Task prompt
All lines from the entries below that contain the string "predictions" should be copied out.

__________

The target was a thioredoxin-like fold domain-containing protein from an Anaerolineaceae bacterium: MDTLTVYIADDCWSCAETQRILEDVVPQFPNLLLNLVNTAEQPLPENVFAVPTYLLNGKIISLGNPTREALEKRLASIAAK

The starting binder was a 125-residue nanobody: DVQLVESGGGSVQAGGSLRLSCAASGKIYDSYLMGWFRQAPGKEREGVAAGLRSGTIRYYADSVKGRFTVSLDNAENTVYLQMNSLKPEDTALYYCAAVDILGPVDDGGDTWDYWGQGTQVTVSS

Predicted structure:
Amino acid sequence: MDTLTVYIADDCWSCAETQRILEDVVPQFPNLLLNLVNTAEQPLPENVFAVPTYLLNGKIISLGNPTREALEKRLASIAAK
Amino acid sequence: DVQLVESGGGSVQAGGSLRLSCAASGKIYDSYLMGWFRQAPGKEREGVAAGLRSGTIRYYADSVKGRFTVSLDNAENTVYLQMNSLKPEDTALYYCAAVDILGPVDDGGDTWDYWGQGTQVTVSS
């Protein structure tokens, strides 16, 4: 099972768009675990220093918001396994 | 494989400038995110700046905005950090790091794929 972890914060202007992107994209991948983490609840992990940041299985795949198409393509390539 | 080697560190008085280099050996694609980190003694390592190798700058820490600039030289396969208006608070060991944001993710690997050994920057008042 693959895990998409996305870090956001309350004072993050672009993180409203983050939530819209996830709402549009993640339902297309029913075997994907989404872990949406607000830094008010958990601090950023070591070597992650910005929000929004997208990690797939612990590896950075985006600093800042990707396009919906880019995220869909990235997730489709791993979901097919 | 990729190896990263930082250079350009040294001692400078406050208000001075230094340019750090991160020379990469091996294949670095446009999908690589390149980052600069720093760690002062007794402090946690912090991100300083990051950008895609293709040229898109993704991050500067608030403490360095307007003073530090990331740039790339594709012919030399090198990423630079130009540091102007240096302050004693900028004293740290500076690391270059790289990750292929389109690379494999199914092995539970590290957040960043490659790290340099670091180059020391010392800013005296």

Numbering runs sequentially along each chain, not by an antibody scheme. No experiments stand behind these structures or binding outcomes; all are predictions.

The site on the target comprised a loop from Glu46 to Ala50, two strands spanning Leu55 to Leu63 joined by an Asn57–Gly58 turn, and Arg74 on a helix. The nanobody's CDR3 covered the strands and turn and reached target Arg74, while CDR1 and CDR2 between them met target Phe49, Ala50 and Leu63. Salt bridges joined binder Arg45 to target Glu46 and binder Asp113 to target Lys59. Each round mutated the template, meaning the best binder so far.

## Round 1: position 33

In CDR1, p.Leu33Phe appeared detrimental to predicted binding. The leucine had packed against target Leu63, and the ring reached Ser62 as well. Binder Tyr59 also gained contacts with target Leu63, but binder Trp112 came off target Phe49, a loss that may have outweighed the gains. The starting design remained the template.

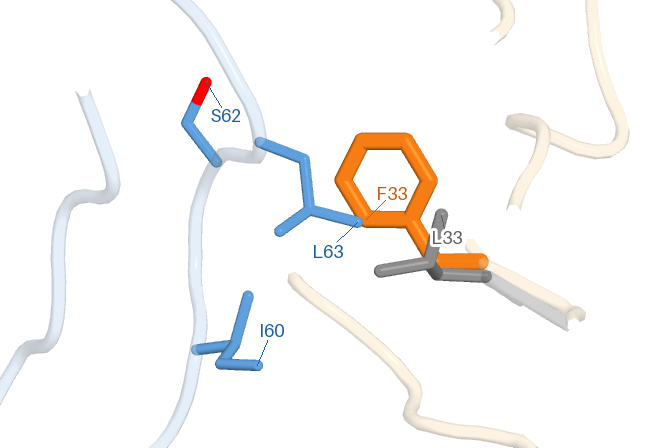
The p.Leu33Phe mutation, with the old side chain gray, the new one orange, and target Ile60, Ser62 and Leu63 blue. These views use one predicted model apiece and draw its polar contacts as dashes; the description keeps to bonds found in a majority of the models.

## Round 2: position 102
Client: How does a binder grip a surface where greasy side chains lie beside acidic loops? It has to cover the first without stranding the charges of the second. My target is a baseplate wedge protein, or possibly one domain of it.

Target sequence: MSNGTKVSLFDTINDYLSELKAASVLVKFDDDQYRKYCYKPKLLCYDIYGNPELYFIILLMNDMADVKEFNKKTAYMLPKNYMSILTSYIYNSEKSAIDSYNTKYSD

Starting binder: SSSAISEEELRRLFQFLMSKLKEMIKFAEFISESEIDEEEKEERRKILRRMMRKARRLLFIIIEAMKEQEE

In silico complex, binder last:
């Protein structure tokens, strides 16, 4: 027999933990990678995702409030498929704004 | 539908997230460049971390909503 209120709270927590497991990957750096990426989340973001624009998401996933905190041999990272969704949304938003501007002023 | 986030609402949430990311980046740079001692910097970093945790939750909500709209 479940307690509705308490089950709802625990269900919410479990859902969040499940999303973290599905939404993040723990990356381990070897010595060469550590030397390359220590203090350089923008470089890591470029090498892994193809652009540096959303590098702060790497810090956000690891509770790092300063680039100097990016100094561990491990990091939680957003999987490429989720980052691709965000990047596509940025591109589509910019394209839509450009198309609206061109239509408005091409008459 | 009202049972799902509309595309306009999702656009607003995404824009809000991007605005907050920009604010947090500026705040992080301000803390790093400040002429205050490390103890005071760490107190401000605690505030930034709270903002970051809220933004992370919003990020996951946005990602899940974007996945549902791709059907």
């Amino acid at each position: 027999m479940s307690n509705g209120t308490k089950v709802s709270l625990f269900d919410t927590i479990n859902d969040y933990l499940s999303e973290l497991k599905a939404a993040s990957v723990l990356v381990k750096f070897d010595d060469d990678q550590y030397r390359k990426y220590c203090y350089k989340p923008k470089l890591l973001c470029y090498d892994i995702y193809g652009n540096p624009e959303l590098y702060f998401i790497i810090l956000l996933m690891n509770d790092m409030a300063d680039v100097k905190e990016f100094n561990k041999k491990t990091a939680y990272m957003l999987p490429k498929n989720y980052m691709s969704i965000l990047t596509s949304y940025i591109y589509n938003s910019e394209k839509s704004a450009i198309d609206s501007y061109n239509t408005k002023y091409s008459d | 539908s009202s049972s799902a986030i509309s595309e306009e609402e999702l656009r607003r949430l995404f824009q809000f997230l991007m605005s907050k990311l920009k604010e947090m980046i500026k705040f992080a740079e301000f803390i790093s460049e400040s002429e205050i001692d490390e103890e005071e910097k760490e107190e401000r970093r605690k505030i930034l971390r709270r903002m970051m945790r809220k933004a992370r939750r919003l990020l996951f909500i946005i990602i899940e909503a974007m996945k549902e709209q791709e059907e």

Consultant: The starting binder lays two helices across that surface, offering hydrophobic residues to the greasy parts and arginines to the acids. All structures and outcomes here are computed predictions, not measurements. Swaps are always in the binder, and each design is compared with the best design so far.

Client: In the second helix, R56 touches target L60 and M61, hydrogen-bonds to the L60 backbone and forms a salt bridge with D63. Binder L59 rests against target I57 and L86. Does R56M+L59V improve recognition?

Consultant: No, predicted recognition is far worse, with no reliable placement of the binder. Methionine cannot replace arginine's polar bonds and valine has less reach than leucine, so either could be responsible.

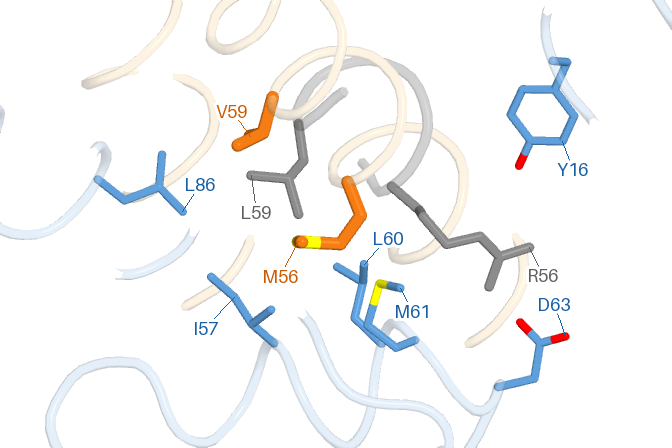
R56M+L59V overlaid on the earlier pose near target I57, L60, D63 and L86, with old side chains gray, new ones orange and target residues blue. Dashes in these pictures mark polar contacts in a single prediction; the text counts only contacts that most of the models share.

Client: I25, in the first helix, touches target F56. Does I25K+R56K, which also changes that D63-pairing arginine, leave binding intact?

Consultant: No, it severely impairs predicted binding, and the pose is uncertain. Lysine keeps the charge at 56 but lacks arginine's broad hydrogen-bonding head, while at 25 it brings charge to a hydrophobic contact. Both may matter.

__________

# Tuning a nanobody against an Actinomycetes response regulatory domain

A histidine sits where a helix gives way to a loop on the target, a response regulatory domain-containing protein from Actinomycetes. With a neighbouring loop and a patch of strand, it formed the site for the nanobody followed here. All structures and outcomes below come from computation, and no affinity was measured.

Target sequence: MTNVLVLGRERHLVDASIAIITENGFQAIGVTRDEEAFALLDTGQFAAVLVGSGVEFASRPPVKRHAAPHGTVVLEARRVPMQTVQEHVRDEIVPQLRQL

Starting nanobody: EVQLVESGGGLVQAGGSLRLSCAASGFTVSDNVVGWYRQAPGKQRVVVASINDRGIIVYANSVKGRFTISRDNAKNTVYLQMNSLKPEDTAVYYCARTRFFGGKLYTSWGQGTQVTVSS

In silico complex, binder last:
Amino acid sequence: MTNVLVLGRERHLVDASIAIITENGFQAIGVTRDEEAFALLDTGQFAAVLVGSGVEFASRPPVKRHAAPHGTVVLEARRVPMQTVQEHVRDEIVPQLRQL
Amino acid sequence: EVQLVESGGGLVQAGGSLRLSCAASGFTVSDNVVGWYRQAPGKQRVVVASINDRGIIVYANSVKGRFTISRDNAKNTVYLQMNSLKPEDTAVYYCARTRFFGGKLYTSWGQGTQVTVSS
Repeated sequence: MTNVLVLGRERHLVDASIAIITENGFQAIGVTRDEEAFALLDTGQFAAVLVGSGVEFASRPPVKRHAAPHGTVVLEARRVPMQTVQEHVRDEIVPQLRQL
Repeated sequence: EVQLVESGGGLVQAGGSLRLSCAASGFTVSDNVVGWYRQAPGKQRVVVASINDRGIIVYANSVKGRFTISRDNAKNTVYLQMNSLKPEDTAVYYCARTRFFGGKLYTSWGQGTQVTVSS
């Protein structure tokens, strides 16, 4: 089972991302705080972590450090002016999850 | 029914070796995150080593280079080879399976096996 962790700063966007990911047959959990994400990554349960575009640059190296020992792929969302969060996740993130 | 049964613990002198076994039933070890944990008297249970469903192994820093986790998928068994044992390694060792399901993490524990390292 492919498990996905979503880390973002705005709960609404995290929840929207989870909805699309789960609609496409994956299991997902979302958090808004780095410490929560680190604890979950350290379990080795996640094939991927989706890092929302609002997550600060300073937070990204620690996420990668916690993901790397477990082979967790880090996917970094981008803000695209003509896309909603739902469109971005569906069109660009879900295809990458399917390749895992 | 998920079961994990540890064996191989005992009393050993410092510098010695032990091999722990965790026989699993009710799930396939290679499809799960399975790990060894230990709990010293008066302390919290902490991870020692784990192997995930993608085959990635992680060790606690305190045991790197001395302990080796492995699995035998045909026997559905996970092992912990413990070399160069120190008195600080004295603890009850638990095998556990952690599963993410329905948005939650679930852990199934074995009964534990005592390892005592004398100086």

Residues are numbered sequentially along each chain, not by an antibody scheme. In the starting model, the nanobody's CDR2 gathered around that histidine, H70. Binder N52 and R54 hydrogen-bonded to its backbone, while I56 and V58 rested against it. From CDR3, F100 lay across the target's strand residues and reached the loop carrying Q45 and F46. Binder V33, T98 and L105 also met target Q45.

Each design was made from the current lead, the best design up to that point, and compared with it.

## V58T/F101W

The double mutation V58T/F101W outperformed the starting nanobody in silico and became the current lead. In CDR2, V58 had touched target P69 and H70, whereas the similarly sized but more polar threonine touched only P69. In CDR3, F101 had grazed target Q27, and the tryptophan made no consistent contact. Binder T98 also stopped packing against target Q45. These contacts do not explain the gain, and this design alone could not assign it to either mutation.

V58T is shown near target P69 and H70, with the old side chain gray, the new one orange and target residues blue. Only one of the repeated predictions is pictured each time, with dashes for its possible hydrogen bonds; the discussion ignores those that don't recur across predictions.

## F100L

__________

Task response
Numbering runs sequentially along each chain, not by an antibody scheme. No experiments stand behind these structures or binding outcomes; all are predictions.
Consultant: The starting binder lays two helices across that surface, offering hydrophobic residues to the greasy parts and arginines to the acids. All structures and outcomes here are computed predictions, not measurements. Swaps are always in the binder, and each design is compared with the best design so far.
V58T is shown near target P69 and H70, with the old side chain gray, the new one orange and target residues blue. Only one of the repeated predictions is pictured each time, with dashes for its possible hydrogen bonds; the discussion ignores those that don't recur across predictions.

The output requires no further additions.